◆ What to do: For each line in the data that includes "position", make a copy.

◆ Excerpted records:
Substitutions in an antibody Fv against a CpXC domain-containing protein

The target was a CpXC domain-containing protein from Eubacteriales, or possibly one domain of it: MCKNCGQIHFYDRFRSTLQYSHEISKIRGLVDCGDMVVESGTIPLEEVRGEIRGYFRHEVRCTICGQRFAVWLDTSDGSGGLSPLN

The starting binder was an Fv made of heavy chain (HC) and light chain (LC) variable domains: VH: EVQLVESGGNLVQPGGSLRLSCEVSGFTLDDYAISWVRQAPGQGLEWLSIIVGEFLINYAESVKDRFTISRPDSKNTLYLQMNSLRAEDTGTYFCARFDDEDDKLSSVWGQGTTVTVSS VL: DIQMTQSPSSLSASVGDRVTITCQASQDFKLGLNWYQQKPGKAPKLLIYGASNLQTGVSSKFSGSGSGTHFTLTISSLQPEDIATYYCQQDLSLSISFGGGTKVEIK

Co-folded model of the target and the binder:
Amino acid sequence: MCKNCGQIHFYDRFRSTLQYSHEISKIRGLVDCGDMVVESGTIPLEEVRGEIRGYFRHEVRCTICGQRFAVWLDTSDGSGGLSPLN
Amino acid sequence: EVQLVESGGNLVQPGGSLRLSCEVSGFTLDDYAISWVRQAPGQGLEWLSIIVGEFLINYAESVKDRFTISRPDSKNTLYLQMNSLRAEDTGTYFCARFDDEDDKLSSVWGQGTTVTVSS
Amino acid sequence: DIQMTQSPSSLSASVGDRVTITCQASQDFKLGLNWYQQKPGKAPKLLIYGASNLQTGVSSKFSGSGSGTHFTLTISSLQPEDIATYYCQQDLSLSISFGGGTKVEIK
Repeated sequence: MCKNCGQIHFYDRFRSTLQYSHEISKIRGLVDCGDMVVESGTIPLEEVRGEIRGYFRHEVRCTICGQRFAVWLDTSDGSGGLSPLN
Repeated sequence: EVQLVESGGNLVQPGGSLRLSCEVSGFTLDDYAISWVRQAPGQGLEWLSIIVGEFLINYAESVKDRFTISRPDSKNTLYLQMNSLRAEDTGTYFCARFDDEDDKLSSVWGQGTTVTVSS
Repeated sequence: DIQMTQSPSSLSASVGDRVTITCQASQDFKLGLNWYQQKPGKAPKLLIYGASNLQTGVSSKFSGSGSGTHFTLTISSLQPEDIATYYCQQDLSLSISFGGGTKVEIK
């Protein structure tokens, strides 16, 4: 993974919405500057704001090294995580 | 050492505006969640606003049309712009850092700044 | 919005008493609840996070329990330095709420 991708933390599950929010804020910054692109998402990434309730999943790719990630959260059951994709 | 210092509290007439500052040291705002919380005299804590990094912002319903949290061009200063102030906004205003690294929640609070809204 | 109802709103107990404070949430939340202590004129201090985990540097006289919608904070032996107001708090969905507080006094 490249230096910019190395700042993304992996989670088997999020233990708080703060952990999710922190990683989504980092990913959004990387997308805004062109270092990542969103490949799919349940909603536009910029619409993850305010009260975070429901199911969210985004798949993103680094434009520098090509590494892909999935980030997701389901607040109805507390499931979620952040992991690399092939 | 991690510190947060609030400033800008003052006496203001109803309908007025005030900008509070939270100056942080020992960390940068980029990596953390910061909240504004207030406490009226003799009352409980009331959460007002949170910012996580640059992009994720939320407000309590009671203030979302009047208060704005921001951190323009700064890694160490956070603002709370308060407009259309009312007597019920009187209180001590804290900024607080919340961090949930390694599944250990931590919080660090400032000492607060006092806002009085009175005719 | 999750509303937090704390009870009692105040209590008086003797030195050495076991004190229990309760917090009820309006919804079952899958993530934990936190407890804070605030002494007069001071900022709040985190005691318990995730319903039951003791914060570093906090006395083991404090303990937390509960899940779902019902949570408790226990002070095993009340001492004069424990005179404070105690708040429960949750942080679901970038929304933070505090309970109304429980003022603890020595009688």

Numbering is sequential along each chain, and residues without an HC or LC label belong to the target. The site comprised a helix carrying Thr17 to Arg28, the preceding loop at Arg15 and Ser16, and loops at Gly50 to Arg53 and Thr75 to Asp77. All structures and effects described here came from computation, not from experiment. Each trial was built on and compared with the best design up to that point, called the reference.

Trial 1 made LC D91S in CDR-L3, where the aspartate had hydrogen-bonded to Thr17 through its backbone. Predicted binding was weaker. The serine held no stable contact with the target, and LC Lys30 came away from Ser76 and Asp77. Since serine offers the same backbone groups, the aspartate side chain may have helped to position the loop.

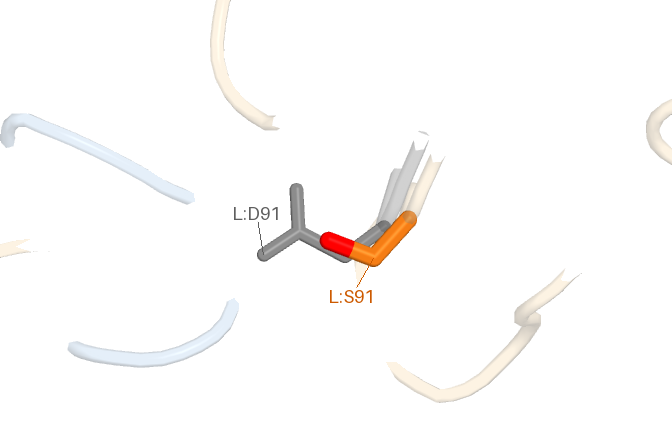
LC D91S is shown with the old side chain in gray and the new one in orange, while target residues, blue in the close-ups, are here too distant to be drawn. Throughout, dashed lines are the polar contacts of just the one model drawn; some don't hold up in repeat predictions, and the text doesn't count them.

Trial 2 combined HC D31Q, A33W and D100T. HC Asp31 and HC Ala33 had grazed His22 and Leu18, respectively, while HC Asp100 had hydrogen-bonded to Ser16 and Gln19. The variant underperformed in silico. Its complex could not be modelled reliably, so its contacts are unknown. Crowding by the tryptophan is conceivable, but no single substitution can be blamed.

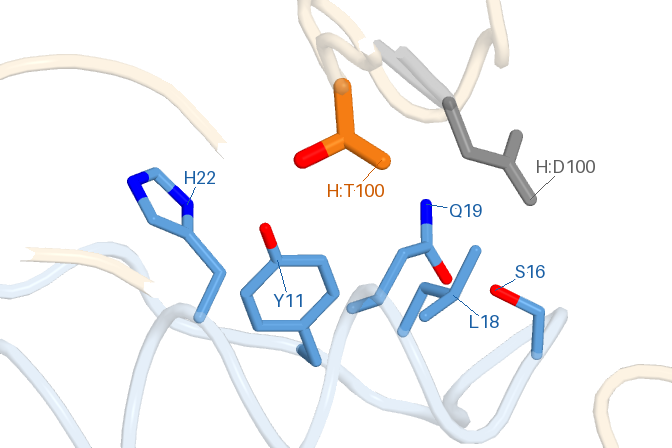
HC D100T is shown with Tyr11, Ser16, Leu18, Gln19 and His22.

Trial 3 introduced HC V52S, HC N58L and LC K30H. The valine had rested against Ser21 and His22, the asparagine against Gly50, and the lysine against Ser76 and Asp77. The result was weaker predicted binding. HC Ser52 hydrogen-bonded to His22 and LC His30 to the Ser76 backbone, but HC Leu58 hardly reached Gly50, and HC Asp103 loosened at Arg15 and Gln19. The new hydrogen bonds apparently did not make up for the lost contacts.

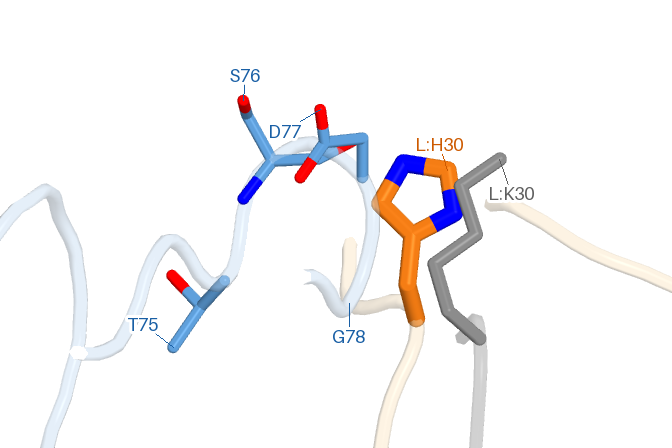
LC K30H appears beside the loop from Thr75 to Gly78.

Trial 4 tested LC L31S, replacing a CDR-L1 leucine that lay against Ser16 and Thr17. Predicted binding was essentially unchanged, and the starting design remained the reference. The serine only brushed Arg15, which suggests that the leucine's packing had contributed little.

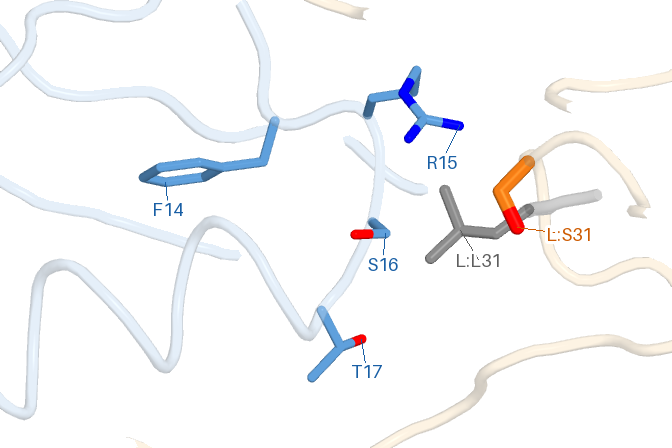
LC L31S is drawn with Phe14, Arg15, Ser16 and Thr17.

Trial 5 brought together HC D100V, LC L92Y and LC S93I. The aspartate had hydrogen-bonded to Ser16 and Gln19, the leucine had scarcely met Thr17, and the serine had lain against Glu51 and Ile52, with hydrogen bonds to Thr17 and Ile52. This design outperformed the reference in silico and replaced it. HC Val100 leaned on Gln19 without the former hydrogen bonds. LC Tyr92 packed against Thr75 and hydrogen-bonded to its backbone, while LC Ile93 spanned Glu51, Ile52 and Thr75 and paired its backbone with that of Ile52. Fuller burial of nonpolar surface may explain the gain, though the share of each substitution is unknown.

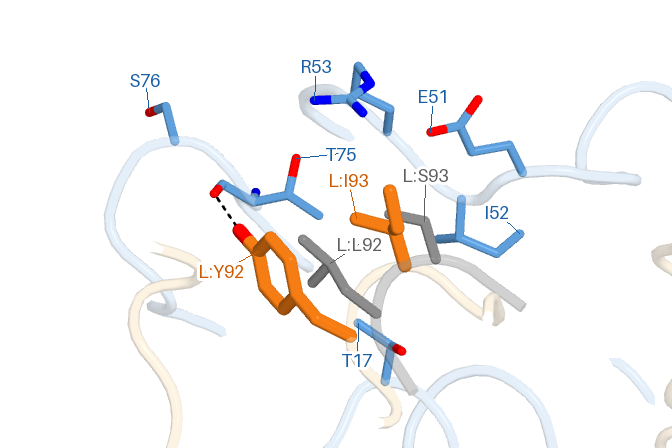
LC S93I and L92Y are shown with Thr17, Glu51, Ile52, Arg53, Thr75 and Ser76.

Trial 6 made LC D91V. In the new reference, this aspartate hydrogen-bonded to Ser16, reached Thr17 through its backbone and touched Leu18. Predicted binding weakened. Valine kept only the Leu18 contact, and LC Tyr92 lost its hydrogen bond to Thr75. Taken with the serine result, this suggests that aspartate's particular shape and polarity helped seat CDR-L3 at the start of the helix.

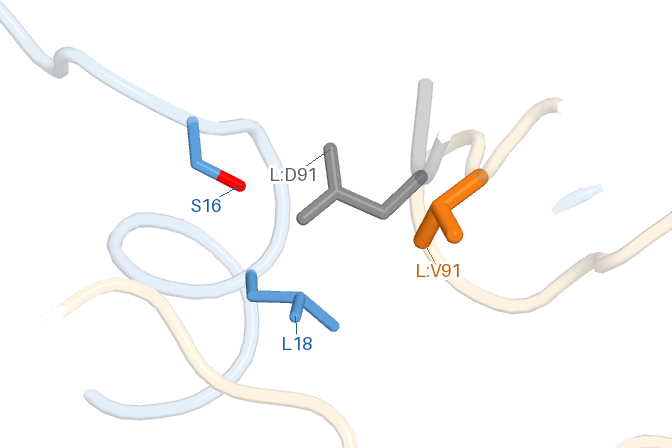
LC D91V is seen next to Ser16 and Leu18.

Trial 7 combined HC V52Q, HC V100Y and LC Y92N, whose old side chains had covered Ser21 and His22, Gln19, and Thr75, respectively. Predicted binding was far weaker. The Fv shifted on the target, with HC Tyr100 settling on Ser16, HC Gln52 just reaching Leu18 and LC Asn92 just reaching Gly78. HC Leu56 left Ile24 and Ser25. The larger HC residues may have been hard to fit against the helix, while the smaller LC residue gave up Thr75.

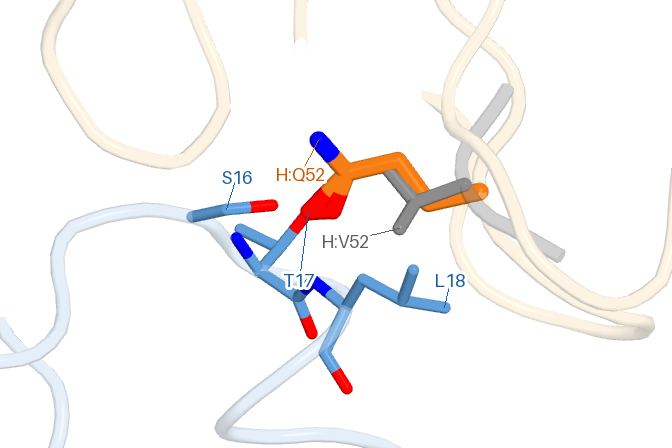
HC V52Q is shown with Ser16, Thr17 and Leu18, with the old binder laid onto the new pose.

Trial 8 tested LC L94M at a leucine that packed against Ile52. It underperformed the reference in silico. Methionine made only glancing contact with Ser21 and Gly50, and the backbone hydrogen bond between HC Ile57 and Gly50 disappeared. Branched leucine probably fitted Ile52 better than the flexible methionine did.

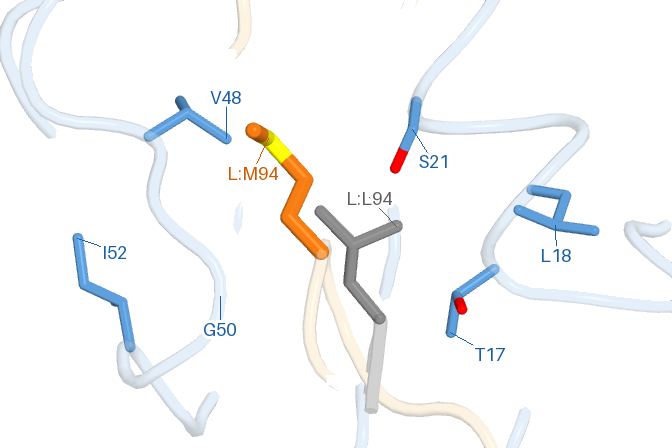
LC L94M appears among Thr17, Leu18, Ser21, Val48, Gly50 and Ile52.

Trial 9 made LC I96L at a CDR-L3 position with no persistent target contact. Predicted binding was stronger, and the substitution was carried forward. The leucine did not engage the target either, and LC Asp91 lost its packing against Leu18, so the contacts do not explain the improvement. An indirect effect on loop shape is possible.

◆ Problem solution:
Trial 1 made LC D91S in CDR-L3, where the aspartate had hydrogen-bonded to Thr17 through its backbone. Predicted binding was weaker. The serine held no stable contact with the target, and LC Lys30 came away from Ser76 and Asp77. Since serine offers the same backbone groups, the aspartate side chain may have helped to position the loop.
Trial 9 made LC I96L at a CDR-L3 position with no persistent target contact. Predicted binding was stronger, and the substitution was carried forward. The leucine did not engage the target either, and LC Asp91 lost its packing against Leu18, so the contacts do not explain the improvement. An indirect effect on loop shape is possible.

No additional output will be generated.